Another critical step to take when developing an A.I. tool is to define clear guiding principles for how you’ll use it, says Fassett of the DC Diaper Bank, which created an A.I. model to help guide its strategy for diaper distribution. A few of the nonprofit’s principles include not letting A.I. stop a family from receiving services, not collecting data the group doesn’t need, and ensuring equitable practices for gathering and sharing data. Keep revisiting those principles as you develop and use your tool, Fassett says. “It’s not, like, a one-and-done. You don’t build your model and then stop.”
It’s also important to find a partner with the expertise and resources to help you develop your model, she adds, and be sure to factor the costs of maintaining it over time into your future budget.
We have to recognize that, in 2023, caring for our communities, caring for our clients is caring for their digital health and their digital data.
Use A.I. in Ways That Advance Your Mission
“We have to recognize that, in 2023, caring for our communities, caring for our clients is caring for their digital health and their digital data,” Bruce says. So, when designing or adopting a new technology tool, you should use your organization’s mission, values, and priorities as a compass, such as its stance on data privacy and trust. This includes thinking about how you will collect and share data, how you will compensate people for their time and data, and how you will involve your community in decisions about your A.I. systems.

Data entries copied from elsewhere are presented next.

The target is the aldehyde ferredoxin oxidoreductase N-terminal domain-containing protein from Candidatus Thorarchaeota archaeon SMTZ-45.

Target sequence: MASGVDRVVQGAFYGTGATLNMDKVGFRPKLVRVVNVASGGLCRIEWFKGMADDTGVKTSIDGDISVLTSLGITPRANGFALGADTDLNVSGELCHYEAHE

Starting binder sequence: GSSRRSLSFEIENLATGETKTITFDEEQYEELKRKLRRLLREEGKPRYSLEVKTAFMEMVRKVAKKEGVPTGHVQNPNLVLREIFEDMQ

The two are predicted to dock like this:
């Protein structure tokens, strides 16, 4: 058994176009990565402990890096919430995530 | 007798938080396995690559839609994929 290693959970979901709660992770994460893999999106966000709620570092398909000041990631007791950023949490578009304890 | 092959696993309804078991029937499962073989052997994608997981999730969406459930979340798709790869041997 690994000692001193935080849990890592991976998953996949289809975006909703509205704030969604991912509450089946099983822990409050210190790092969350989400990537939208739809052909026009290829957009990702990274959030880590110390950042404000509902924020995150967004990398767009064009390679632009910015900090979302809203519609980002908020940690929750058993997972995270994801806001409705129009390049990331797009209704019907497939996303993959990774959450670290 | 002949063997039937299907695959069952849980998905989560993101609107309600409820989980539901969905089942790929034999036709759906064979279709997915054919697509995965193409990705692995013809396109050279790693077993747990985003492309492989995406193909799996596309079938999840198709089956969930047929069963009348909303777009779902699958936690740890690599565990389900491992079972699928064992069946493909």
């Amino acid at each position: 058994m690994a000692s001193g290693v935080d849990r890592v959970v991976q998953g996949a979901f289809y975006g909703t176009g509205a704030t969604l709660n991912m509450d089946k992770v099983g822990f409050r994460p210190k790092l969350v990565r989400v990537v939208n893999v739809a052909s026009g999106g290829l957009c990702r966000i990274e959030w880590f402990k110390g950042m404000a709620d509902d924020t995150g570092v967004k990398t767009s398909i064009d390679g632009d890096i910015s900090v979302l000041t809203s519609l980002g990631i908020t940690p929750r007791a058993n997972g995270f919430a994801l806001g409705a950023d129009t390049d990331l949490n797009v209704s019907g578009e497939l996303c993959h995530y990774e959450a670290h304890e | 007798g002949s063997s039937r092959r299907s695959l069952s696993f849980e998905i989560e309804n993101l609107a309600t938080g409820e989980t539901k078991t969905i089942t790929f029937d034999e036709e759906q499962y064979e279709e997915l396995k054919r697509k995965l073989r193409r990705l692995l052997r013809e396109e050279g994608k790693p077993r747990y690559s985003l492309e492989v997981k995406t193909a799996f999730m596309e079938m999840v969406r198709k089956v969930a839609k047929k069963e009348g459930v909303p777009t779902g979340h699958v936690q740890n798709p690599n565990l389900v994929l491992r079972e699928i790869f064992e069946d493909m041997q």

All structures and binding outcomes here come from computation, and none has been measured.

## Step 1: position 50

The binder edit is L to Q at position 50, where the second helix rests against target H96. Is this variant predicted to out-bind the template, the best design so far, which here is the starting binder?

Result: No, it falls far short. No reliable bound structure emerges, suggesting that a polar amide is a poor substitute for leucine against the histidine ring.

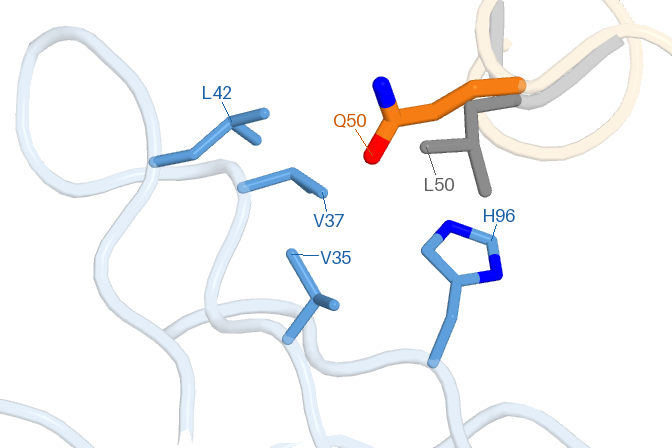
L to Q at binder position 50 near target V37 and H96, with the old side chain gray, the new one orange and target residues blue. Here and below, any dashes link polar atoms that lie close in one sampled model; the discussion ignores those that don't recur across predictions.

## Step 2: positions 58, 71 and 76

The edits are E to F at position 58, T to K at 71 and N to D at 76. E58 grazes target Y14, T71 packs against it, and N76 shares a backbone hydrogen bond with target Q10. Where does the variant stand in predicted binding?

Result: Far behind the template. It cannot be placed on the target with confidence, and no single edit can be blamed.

You should also consider questions like whether an A.I. tool will have the ability to add or remove access to your services or programs, Bruce says. Tools that are designed to include and give access can be helpful, she adds, while those that automatically exclude people from services without human input may be riskier. In general, it’s best to “keep a human in the loop” as you develop or use an A.I. tool, she says, including in final decision making about service provision, such as determining who will get diapers or assistance from a crisis hotline.
We cannot wait for it to get perfect so that then we can join — it’s not going to get perfect without us.
If your nonprofit plans to use existing A.I. tools rather than creating its own model, then you’ll need to consider how to evaluate which kinds of tools you’ll use and what you won’t, Bruce says, which also comes back to your organization’s values. Some groups decide to experiment with any model that comes out and assess the results as they go, she says. Others opt out of using certain systems that aren’t aligned with their values. For instance, some organizations have a policy against using generative A.I. tools that create visual content because they don’t feel comfortable with how artists’ data is used without compensation, Bruce says.
Ensure Ethical and Responsible Use
Many employees are probably already using A.I. on their computers in “unofficial” ways, Di Troia says, so it’s essential to set policies for individual use. This includes defining what intellectual property means for your nonprofit and how you will allow staffers to use that information when interacting with A.I.
Understand that any information you feed to a publicly available generative A.I. tool will then become part of the data set it uses to learn and respond to others beyond your organization, Bruce says. That means you should think carefully about what information, such as donor data, employees can upload to these tools.
When your technology vendors add or make an A.I. feature available, ask them if they tested the algorithm for racial bias, Di Troia says, and if so, ask to see the testing. You should also ask to see the data the company used to code the algorithm, she adds, so you can understand if it might also have bias. “Please use your economic power in asking for things,” Di Troia says. “By the way, if you ask for things, you will help shape what the entire ecosystem of A.I. looks like … We cannot wait for it to get perfect so that then we can join — it’s not going to get perfect without us.”